Las condiciones de vulnerabilidad de la niñez son, entonces, algunas de las tácticas más productivas para blindar el sistema neoliberal diseñado ad hoc para los países subdesarrollados y proteger así la continuidad de los círculos de poder económico y político. Privar a las nuevas generaciones de acceso a la salud, a la alimentación y a la educación responde a planes bien estructurados de control social, tal como sucede con la invasión de doctrinas supuestamente religiosas cuyo papel fue cuidadosamente diseñado por la CIA en los albores de la Guerra Fría para aplastar, biblia en mano, toda amenaza de subversión.
Sin embargo, así como resulta conveniente abortar en su germen toda posibilidad de desarrollo intelectual y social de este enorme segmento poblacional conformado por niñas, niños y jóvenes, también es un arma de doble filo en países cuyos sistemas productivos jamás podrán trascender el marco agroexportador por falta de un recurso humano tecnológico, creativo, emprendedor y capaz de hacer ese salto indispensable hacia una economía del tamaño del siglo actual. El desafío planteado, entonces, es transformar el modelo desde sus raíces y rescatar las riquezas naturales, pero también el timón del desarrollo; y desempolvar los conceptos arcaicos coloniales para convertir a estos países-finca en auténticas naciones.

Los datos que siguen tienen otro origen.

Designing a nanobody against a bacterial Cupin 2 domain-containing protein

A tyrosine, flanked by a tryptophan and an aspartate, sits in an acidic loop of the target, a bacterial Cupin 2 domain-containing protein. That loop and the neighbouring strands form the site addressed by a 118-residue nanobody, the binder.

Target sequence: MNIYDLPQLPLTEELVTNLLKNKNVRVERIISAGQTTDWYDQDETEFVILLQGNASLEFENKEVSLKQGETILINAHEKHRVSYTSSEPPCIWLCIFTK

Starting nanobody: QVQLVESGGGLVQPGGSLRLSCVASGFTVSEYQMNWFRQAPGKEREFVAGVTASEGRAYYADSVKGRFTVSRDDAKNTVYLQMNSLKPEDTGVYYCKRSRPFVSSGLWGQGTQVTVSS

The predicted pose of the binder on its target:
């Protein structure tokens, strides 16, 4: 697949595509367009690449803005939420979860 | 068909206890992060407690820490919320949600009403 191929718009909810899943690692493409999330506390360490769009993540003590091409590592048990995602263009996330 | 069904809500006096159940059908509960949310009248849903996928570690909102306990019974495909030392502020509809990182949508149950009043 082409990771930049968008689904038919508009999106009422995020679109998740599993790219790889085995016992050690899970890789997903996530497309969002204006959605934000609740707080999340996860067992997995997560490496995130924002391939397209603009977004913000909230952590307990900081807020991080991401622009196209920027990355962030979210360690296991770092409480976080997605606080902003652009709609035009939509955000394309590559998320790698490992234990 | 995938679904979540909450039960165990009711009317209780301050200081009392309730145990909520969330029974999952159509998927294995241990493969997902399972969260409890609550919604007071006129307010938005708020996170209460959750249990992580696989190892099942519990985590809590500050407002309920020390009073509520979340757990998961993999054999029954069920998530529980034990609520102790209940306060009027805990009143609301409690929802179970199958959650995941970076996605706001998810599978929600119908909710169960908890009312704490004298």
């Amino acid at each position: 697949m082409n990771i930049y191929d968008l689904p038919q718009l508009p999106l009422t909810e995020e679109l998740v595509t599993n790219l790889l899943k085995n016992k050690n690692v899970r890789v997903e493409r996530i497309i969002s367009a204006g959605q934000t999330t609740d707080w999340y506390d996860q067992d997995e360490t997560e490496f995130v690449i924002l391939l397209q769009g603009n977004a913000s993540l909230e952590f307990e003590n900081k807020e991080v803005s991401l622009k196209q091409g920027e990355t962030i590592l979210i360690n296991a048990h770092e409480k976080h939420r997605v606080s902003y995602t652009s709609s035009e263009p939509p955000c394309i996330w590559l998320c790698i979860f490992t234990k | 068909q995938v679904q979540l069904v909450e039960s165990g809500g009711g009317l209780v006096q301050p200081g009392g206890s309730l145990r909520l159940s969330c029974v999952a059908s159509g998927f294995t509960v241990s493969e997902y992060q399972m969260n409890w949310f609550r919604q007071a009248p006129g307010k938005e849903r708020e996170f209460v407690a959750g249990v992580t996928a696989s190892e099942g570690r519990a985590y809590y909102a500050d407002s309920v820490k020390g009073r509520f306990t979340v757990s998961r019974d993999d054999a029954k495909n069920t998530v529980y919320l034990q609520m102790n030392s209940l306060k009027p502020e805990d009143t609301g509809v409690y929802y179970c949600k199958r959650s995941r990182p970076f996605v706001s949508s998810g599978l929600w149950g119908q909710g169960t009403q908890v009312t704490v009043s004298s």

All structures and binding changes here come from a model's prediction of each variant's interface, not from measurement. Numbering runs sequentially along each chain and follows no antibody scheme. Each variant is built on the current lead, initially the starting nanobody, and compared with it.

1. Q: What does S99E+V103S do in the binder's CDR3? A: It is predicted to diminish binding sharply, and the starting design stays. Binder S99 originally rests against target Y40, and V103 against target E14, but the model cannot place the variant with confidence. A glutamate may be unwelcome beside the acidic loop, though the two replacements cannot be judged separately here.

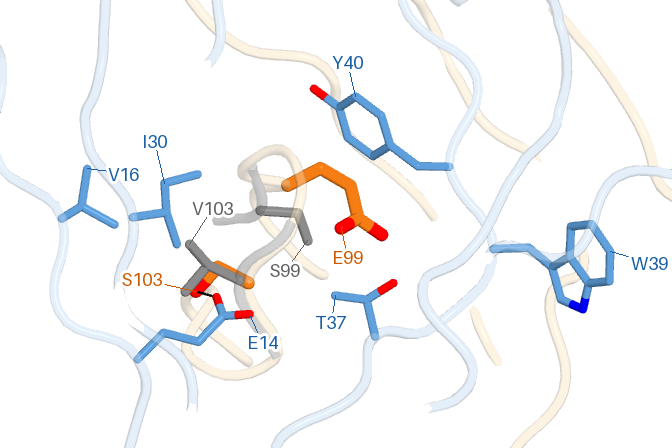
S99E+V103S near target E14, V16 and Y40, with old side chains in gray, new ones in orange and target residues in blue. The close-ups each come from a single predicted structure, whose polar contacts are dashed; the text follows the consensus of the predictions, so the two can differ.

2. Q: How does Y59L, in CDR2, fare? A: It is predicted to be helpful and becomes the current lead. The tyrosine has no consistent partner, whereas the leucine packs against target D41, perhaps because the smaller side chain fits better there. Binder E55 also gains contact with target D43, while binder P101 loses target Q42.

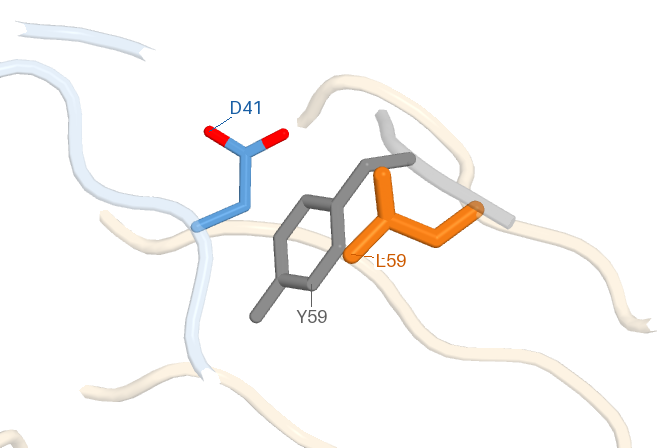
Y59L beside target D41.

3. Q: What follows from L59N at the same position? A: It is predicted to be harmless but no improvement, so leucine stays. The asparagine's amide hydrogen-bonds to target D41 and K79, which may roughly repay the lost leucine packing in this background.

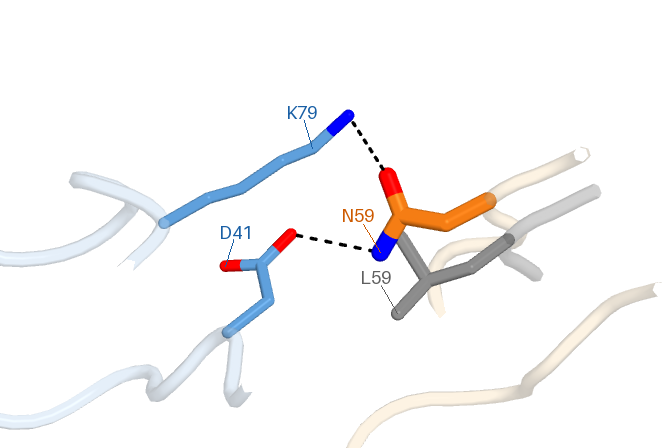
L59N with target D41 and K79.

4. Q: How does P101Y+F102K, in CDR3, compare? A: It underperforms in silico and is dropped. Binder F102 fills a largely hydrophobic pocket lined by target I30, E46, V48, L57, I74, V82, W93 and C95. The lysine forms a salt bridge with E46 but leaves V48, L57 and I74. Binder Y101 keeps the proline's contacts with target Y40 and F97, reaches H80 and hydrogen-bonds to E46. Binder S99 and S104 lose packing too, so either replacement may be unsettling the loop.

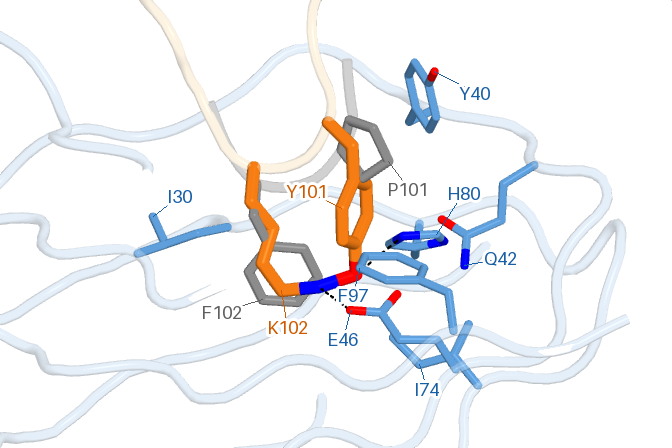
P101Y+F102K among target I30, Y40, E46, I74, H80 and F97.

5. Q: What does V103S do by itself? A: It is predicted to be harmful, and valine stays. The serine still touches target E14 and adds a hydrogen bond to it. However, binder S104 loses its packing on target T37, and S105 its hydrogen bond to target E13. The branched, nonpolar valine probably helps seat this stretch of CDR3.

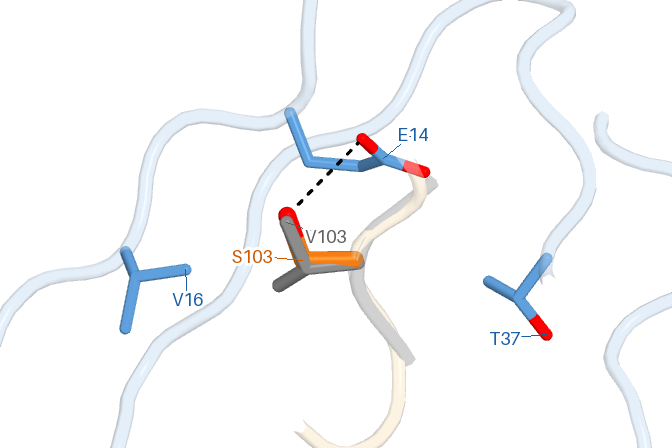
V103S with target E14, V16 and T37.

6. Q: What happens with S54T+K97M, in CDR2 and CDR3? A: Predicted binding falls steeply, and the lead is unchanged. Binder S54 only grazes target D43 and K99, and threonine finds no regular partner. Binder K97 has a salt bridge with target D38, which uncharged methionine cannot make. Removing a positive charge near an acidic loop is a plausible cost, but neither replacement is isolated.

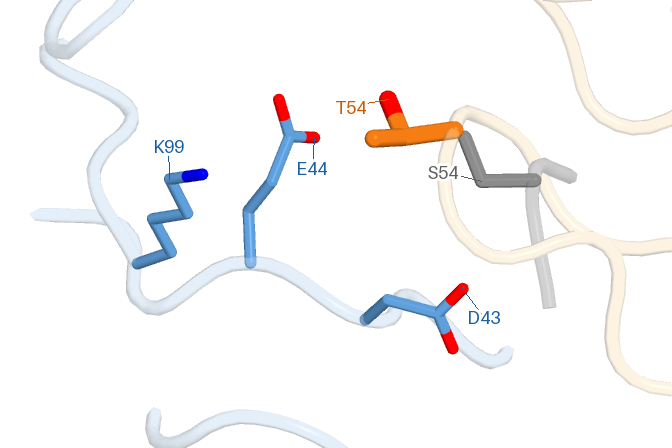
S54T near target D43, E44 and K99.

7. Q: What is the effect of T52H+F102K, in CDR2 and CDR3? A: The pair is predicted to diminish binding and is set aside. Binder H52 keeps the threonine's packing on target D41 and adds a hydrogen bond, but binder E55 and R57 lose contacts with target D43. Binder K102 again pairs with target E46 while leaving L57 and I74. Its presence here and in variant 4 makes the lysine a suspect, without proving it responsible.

Uno de los motores esenciales para generar estabilidad social y construir nación es la distribución equitativa de la riqueza. Pero no solo hacia los centros urbanos –como suele plantearse desde los centros políticos- sino poner atención de manera muy puntual en aquellas áreas en donde nunca alumbra el sol del presupuesto de inversión pública. El potencial humano ignorado existente en áreas rurales marginales, en donde ni siquiera hay presencia de Estado –mucho menos de justicia- guarda en su interior un gran reservorio de talentos cuya participación activa podría transformar la realidad actual. Abrir caminos de progreso para la niñez y la juventud de esas regiones no es, por lo tanto, un acto de caridad, sino uno de la más elemental justicia.